*TASK*. Give back all of the data exactly, with every picture omitted.

*RECORDS PROVIDED*.
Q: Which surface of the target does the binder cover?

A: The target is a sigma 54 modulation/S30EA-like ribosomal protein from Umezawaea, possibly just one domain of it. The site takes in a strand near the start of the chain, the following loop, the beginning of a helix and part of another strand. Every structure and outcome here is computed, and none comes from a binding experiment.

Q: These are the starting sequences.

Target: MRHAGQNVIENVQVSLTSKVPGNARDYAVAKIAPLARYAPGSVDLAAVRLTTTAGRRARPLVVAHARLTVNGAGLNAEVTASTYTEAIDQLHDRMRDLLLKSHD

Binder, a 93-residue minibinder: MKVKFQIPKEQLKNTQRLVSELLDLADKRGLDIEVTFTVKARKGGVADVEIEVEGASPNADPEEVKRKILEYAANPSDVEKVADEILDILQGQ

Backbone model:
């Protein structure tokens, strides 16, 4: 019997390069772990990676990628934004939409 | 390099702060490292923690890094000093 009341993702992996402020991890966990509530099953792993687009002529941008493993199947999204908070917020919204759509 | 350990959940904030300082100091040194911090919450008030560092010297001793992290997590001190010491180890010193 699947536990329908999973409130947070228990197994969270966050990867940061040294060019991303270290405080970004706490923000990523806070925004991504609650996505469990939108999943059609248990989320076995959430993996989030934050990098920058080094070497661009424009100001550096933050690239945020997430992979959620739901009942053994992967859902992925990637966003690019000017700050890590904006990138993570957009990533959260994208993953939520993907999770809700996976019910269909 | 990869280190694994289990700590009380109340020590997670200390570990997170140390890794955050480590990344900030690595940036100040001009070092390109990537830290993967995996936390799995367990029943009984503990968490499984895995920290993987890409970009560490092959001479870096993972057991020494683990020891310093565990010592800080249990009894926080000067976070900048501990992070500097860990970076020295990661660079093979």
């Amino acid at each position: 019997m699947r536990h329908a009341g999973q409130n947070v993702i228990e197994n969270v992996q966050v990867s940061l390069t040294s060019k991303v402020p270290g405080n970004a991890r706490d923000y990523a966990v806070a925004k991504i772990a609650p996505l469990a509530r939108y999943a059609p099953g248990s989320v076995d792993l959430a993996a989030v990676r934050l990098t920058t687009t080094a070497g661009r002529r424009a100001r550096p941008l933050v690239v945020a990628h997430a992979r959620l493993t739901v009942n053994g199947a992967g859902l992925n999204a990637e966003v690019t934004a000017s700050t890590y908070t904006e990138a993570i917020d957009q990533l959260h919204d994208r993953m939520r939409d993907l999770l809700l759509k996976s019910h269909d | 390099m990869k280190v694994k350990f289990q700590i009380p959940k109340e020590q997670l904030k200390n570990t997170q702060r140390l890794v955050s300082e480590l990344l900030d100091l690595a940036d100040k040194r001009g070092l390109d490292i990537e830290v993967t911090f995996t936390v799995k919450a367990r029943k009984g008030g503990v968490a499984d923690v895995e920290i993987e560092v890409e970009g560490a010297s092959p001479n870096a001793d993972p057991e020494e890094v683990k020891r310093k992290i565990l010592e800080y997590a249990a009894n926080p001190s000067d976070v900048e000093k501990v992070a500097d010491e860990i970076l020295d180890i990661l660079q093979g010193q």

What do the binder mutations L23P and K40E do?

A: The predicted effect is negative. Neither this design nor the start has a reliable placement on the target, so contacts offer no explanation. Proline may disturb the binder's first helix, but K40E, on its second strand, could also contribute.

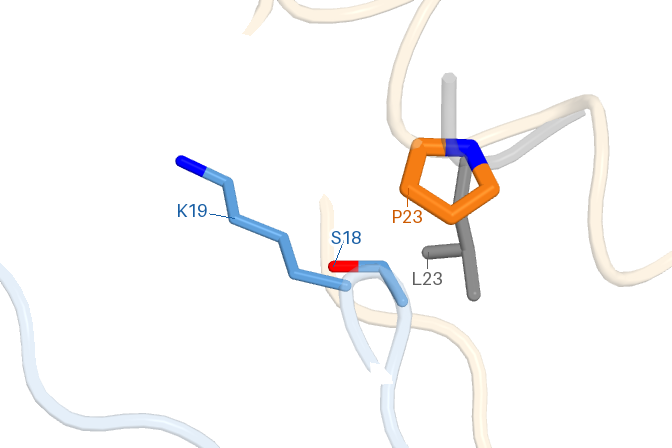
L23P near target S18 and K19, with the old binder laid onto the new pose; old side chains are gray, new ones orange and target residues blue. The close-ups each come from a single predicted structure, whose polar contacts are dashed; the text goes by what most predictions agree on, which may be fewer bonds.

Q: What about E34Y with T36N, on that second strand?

*WRITTEN RESPONSE*.
Q: Which surface of the target does the binder cover?

A: The target is a sigma 54 modulation/S30EA-like ribosomal protein from Umezawaea, possibly just one domain of it. The site takes in a strand near the start of the chain, the following loop, the beginning of a helix and part of another strand. Every structure and outcome here is computed, and none comes from a binding experiment.

Q: These are the starting sequences.

Target: MRHAGQNVIENVQVSLTSKVPGNARDYAVAKIAPLARYAPGSVDLAAVRLTTTAGRRARPLVVAHARLTVNGAGLNAEVTASTYTEAIDQLHDRMRDLLLKSHD

Binder, a 93-residue minibinder: MKVKFQIPKEQLKNTQRLVSELLDLADKRGLDIEVTFTVKARKGGVADVEIEVEGASPNADPEEVKRKILEYAANPSDVEKVADEILDILQGQ

Backbone model:
């Protein structure tokens, strides 16, 4: 019997390069772990990676990628934004939409 | 390099702060490292923690890094000093 009341993702992996402020991890966990509530099953792993687009002529941008493993199947999204908070917020919204759509 | 350990959940904030300082100091040194911090919450008030560092010297001793992290997590001190010491180890010193 699947536990329908999973409130947070228990197994969270966050990867940061040294060019991303270290405080970004706490923000990523806070925004991504609650996505469990939108999943059609248990989320076995959430993996989030934050990098920058080094070497661009424009100001550096933050690239945020997430992979959620739901009942053994992967859902992925990637966003690019000017700050890590904006990138993570957009990533959260994208993953939520993907999770809700996976019910269909 | 990869280190694994289990700590009380109340020590997670200390570990997170140390890794955050480590990344900030690595940036100040001009070092390109990537830290993967995996936390799995367990029943009984503990968490499984895995920290993987890409970009560490092959001479870096993972057991020494683990020891310093565990010592800080249990009894926080000067976070900048501990992070500097860990970076020295990661660079093979």
């Amino acid at each position: 019997m699947r536990h329908a009341g999973q409130n947070v993702i228990e197994n969270v992996q966050v990867s940061l390069t040294s060019k991303v402020p270290g405080n970004a991890r706490d923000y990523a966990v806070a925004k991504i772990a609650p996505l469990a509530r939108y999943a059609p099953g248990s989320v076995d792993l959430a993996a989030v990676r934050l990098t920058t687009t080094a070497g661009r002529r424009a100001r550096p941008l933050v690239v945020a990628h997430a992979r959620l493993t739901v009942n053994g199947a992967g859902l992925n999204a990637e966003v690019t934004a000017s700050t890590y908070t904006e990138a993570i917020d957009q990533l959260h919204d994208r993953m939520r939409d993907l999770l809700l759509k996976s019910h269909d | 390099m990869k280190v694994k350990f289990q700590i009380p959940k109340e020590q997670l904030k200390n570990t997170q702060r140390l890794v955050s300082e480590l990344l900030d100091l690595a940036d100040k040194r001009g070092l390109d490292i990537e830290v993967t911090f995996t936390v799995k919450a367990r029943k009984g008030g503990v968490a499984d923690v895995e920290i993987e560092v890409e970009g560490a010297s092959p001479n870096a001793d993972p057991e020494e890094v683990k020891r310093k992290i565990l010592e800080y997590a249990a009894n926080p001190s000067d976070v900048e000093k501990v992070a500097d010491e860990i970076l020295d180890i990661l660079q093979g010193q």

What do the binder mutations L23P and K40E do?

A: The predicted effect is negative. Neither this design nor the start has a reliable placement on the target, so contacts offer no explanation. Proline may disturb the binder's first helix, but K40E, on its second strand, could also contribute.

L23P near target S18 and K19, with the old binder laid onto the new pose; old side chains are gray, new ones orange and target residues blue. The close-ups each come from a single predicted structure, whose polar contacts are dashed; the text goes by what most predictions agree on, which may be fewer bonds.

Q: What about E34Y with T36N, on that second strand?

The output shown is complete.